(Records from a data collection)

⟨

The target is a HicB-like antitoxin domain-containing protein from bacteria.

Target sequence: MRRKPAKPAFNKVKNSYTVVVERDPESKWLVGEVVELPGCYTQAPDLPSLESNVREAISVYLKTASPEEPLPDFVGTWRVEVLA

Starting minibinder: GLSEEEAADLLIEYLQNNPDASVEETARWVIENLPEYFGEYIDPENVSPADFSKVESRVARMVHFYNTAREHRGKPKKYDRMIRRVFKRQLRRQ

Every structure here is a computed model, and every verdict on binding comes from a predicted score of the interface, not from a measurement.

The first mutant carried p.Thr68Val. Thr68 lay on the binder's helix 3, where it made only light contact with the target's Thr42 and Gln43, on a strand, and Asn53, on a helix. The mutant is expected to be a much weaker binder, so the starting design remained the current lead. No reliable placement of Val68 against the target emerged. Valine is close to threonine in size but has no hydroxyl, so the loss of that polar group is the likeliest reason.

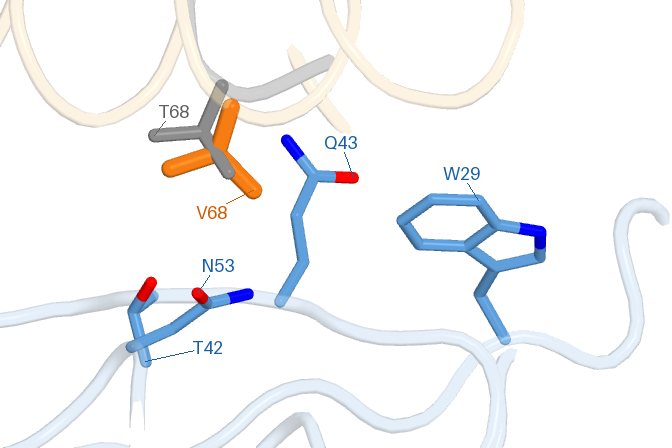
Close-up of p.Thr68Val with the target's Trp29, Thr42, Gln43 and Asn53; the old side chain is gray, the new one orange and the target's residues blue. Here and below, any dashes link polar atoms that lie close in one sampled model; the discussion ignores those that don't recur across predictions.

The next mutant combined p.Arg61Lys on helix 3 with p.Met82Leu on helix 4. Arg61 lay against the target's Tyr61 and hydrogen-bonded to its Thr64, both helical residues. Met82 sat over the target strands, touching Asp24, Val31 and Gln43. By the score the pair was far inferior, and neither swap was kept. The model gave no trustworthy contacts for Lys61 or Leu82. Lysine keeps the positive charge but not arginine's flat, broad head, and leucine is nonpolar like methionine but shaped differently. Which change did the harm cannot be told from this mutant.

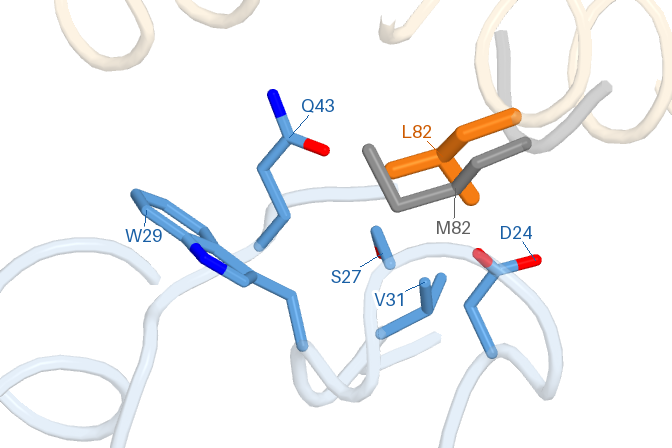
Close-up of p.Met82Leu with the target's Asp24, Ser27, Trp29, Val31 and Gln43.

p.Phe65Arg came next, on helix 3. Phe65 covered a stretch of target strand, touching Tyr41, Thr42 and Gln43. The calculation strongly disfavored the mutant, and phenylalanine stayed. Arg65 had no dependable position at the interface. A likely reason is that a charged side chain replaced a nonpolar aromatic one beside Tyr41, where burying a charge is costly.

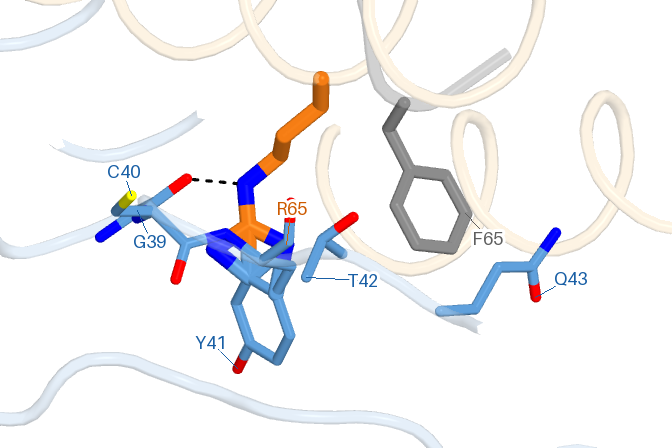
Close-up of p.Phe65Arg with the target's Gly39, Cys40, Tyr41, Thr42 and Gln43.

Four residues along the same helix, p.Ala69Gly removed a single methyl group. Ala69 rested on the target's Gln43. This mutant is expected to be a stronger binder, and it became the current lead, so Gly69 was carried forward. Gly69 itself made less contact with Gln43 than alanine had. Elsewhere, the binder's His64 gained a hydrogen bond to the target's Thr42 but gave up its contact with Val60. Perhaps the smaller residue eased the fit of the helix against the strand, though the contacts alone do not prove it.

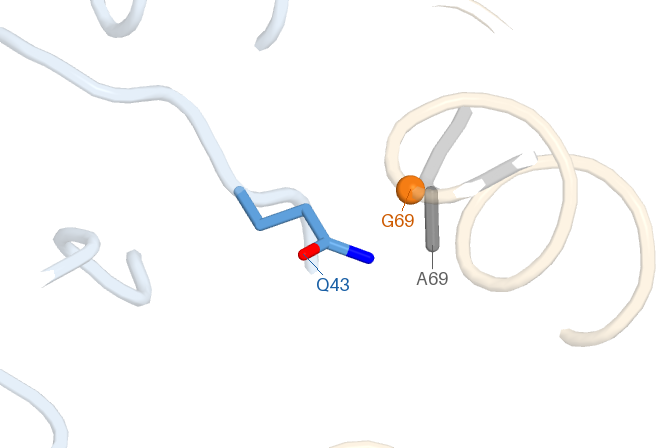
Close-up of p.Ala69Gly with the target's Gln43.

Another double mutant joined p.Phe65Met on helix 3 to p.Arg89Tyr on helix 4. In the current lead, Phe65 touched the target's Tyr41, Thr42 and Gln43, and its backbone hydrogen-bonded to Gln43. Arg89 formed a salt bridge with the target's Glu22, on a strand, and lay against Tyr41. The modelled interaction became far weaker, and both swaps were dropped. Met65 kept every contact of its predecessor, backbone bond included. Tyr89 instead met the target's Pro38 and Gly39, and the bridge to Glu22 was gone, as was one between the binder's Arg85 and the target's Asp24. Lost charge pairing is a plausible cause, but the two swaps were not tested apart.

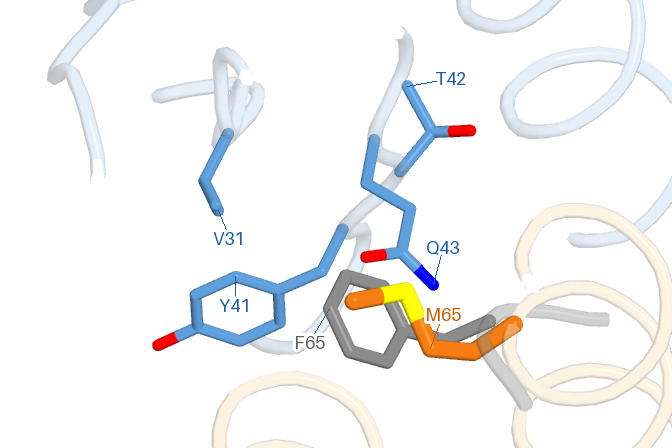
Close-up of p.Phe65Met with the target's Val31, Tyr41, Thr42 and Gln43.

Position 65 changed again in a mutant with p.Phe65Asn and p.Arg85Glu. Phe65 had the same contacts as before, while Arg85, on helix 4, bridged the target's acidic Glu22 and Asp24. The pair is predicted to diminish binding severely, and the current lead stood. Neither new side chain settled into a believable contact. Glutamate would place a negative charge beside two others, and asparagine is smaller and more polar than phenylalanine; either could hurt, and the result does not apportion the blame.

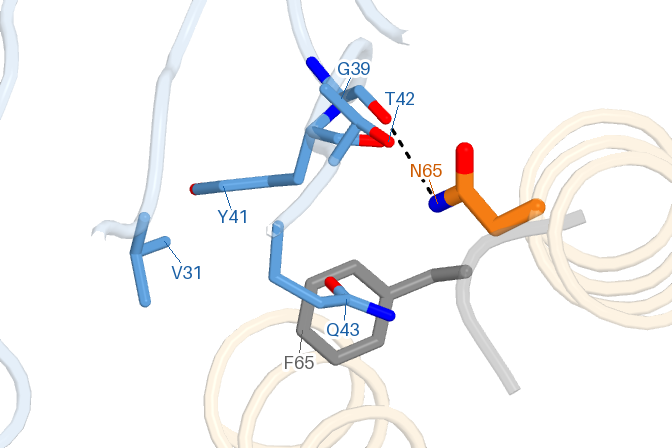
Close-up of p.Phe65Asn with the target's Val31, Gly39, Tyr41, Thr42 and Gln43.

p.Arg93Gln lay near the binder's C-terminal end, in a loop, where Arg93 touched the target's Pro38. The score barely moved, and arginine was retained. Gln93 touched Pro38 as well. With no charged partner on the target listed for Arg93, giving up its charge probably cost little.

⟩

→ **What is expected**
Only the entries themselves should be output, word for word, with all pictures omitted.

→ **Written answer**
The target is a HicB-like antitoxin domain-containing protein from bacteria.

Target sequence: MRRKPAKPAFNKVKNSYTVVVERDPESKWLVGEVVELPGCYTQAPDLPSLESNVREAISVYLKTASPEEPLPDFVGTWRVEVLA

Starting minibinder: GLSEEEAADLLIEYLQNNPDASVEETARWVIENLPEYFGEYIDPENVSPADFSKVESRVARMVHFYNTAREHRGKPKKYDRMIRRVFKRQLRRQ

Every structure here is a computed model, and every verdict on binding comes from a predicted score of the interface, not from a measurement.

The first mutant carried p.Thr68Val. Thr68 lay on the binder's helix 3, where it made only light contact with the target's Thr42 and Gln43, on a strand, and Asn53, on a helix. The mutant is expected to be a much weaker binder, so the starting design remained the current lead. No reliable placement of Val68 against the target emerged. Valine is close to threonine in size but has no hydroxyl, so the loss of that polar group is the likeliest reason.

Close-up of p.Thr68Val with the target's Trp29, Thr42, Gln43 and Asn53; the old side chain is gray, the new one orange and the target's residues blue. Here and below, any dashes link polar atoms that lie close in one sampled model; the discussion ignores those that don't recur across predictions.

The next mutant combined p.Arg61Lys on helix 3 with p.Met82Leu on helix 4. Arg61 lay against the target's Tyr61 and hydrogen-bonded to its Thr64, both helical residues. Met82 sat over the target strands, touching Asp24, Val31 and Gln43. By the score the pair was far inferior, and neither swap was kept. The model gave no trustworthy contacts for Lys61 or Leu82. Lysine keeps the positive charge but not arginine's flat, broad head, and leucine is nonpolar like methionine but shaped differently. Which change did the harm cannot be told from this mutant.

Close-up of p.Met82Leu with the target's Asp24, Ser27, Trp29, Val31 and Gln43.

p.Phe65Arg came next, on helix 3. Phe65 covered a stretch of target strand, touching Tyr41, Thr42 and Gln43. The calculation strongly disfavored the mutant, and phenylalanine stayed. Arg65 had no dependable position at the interface. A likely reason is that a charged side chain replaced a nonpolar aromatic one beside Tyr41, where burying a charge is costly.

Close-up of p.Phe65Arg with the target's Gly39, Cys40, Tyr41, Thr42 and Gln43.

Four residues along the same helix, p.Ala69Gly removed a single methyl group. Ala69 rested on the target's Gln43. This mutant is expected to be a stronger binder, and it became the current lead, so Gly69 was carried forward. Gly69 itself made less contact with Gln43 than alanine had. Elsewhere, the binder's His64 gained a hydrogen bond to the target's Thr42 but gave up its contact with Val60. Perhaps the smaller residue eased the fit of the helix against the strand, though the contacts alone do not prove it.

Close-up of p.Ala69Gly with the target's Gln43.

Another double mutant joined p.Phe65Met on helix 3 to p.Arg89Tyr on helix 4. In the current lead, Phe65 touched the target's Tyr41, Thr42 and Gln43, and its backbone hydrogen-bonded to Gln43. Arg89 formed a salt bridge with the target's Glu22, on a strand, and lay against Tyr41. The modelled interaction became far weaker, and both swaps were dropped. Met65 kept every contact of its predecessor, backbone bond included. Tyr89 instead met the target's Pro38 and Gly39, and the bridge to Glu22 was gone, as was one between the binder's Arg85 and the target's Asp24. Lost charge pairing is a plausible cause, but the two swaps were not tested apart.

Close-up of p.Phe65Met with the target's Val31, Tyr41, Thr42 and Gln43.

Position 65 changed again in a mutant with p.Phe65Asn and p.Arg85Glu. Phe65 had the same contacts as before, while Arg85, on helix 4, bridged the target's acidic Glu22 and Asp24. The pair is predicted to diminish binding severely, and the current lead stood. Neither new side chain settled into a believable contact. Glutamate would place a negative charge beside two others, and asparagine is smaller and more polar than phenylalanine; either could hurt, and the result does not apportion the blame.

Close-up of p.Phe65Asn with the target's Val31, Gly39, Tyr41, Thr42 and Gln43.

p.Arg93Gln lay near the binder's C-terminal end, in a loop, where Arg93 touched the target's Pro38. The score barely moved, and arginine was retained. Gln93 touched Pro38 as well. With no charged partner on the target listed for Arg93, giving up its charge probably cost little.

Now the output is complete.